智能分布式驱动汽车路径跟踪/制动能量回收协同控制策略研究

Investigation of Cooperative Control Strategy for Path Tracking and Braking Energy Recovery for Intelligent Distributed-drive Vehicles

为了解决智能分布式驱动汽车路径跟踪与制动能量回收系统间的协同控制难题,充分考虑分布式驱动汽车四轮扭矩独立可控在智能驾驶系统中的优势,设计适应不同路面附着条件的智能分布式驱动汽车转向、制动分层协同控制策略。上层控制器依据不同的路面类型设计差异化的多目标代价函数,以综合优化各工况下的控制目标。高附路面下,制定满足最大能量回收值的全局参考车速,在线优化路径跟踪指令,实现最优能量回收的同时减小系统运算负荷;低附路面下,优先考虑车辆的路径跟踪性能和行驶稳定性,在多目标代价函数中取消对全局参考车速的跟随要求,增设终端速度约束与能量回收项性能指标并减小能量回收项性能指标的权重系数。上层控制器基于模型预测控制方法对多目标代价函数进行滚动优化与预测求解,得到期望的前轮转角及4个车轮的总制动扭矩需求。下层控制器根据制动扭矩需求对四轮的液压制动扭矩和电机制动扭矩进行分配,最终完成整个复合制动过程。基于MATLAB/Simulink和CarSim软件,搭建控制器在环仿真平台,并在高附和低附路面条件下对所提出的策略进行试验验证。研究结果表明:高附路面下,所提出的控制策略在准确跟踪期望路径的同时相较固定比例制动力分配方法可提升2.7%的能量回收值并减少约0.02 s的单次计算时间;低附路面下,与使用高附控制策略相比,能够保证车辆的路径跟踪准确性与行驶稳定性,同时可提升7.8%的能量回收值;控制器在环试验结果证明了该协同控制策略对车辆性能提升的有效性。

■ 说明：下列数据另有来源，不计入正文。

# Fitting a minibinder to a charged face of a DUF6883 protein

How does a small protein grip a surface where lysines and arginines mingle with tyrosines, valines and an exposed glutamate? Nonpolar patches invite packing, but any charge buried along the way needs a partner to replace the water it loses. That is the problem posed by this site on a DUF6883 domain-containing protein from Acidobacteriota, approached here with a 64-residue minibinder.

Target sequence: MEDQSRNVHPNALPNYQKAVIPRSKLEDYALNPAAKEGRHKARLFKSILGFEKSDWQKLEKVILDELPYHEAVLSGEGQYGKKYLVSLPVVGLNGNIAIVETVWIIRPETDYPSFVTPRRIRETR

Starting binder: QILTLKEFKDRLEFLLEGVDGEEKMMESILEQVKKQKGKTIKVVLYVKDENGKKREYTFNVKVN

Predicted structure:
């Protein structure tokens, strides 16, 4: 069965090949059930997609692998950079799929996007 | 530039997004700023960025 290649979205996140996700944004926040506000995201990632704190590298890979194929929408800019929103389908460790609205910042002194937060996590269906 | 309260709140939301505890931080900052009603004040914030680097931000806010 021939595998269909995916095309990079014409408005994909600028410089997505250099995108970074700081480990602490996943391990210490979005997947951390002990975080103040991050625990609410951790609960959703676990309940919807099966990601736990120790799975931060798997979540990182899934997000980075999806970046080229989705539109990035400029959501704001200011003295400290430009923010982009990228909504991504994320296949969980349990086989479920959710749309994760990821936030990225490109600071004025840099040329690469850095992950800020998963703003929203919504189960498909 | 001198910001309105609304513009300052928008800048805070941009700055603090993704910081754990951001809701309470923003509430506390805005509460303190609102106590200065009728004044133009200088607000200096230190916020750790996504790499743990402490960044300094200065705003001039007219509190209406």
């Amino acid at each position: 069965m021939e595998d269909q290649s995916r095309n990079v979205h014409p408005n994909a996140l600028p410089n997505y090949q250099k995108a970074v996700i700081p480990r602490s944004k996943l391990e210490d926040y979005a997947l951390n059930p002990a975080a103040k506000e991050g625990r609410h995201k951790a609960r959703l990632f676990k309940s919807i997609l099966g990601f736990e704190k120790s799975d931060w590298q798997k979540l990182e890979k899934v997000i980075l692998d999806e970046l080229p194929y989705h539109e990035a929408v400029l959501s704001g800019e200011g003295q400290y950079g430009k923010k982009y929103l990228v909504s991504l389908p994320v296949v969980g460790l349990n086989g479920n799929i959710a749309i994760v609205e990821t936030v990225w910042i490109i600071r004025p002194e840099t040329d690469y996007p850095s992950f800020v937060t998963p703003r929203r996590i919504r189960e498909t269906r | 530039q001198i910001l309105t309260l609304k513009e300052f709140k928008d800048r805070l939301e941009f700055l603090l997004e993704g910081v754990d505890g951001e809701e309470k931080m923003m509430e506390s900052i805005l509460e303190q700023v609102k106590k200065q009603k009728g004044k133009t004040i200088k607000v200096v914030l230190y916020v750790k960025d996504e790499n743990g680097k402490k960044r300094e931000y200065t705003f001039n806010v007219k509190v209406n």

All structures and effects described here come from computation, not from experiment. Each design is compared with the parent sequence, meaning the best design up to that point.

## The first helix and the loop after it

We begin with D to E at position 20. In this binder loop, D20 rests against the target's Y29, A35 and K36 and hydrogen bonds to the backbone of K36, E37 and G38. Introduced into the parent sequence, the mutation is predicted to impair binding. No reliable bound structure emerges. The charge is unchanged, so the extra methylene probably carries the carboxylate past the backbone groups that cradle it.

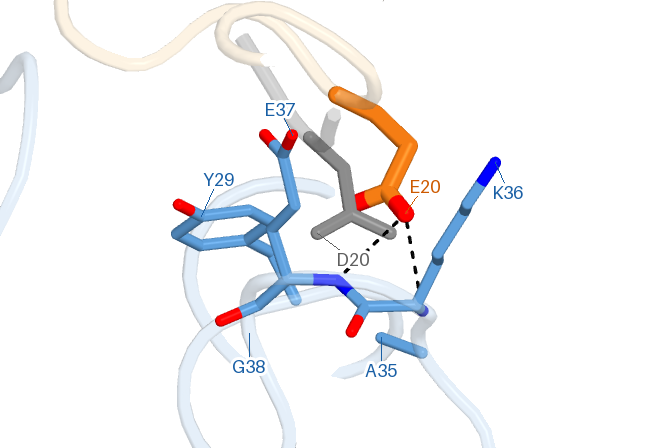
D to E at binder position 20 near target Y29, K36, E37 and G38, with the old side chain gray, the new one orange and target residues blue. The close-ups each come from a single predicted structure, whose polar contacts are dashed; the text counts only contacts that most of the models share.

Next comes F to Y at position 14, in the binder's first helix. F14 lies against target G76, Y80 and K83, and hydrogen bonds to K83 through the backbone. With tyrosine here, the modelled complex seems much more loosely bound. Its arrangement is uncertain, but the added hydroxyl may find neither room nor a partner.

This study is concerned with cooperative control between the path tracking and the braking energy recovery system of intelligent distributed-drive vehicles. Specifically, the advantages of the independent controllable four-wheel torque of a distributed-drive vehicle were considered in an intelligent driving system, and a layered cooperative control strategy was developed for the steering and braking system of intelligent distributed-drive vehicles to adapt to different road adhesion conditions. In the upper-layer controller, differential multi-objective cost functions were used according to road type to comprehensively optimize the control objectives under various driving conditions. The reference speed maximizing energy recovery on high-adhesion roads was determined, and path tracking was optimized online to achieve better energy recovery and reduce computing load. On low-adhesion roads, path tracking performance and driving stability were emphasized, and the speed tracking requirement was replaced by a terminal speed constraint and an energy-recovery performance indicator. Furthermore, the weight coefficient of the energy-recovery performance indicator in the cost function was reduced. The upper-layer controller performed predictive solution and rolling optimization based on the model predictive control method, and obtained the desired front-wheel steering angle and the total braking torque requirement. The lower-layer controller distributed the hydraulic braking torque and motor braking torque according to the total braking torque requirement, and completed the entire composite braking process. A controller-in-the-loop simulation platform was constructed based on MATLAB/Simulink and CarSim, and the proposed strategy was tested and verified on high-and low-adhesion roads. The results on high-adhesion roads indicate that the proposed control strategy can accurately track the desired path and increase the energy recovery value by 2.7% compared with the fixed proportional braking force distribution method, and reduce the single calculation time by approximately 0.02 s;On low-adhesion roads, the strategy can ensure the path-tracking accuracy and driving stability compared with the control strategy on high-adhesion roads. Furthermore, it can increase the energy recovery value by approximately 7.8%. The results of the controller-in-the-loop test demonstrate the effectiveness of the cooperative control strategy in improving vehicle performance.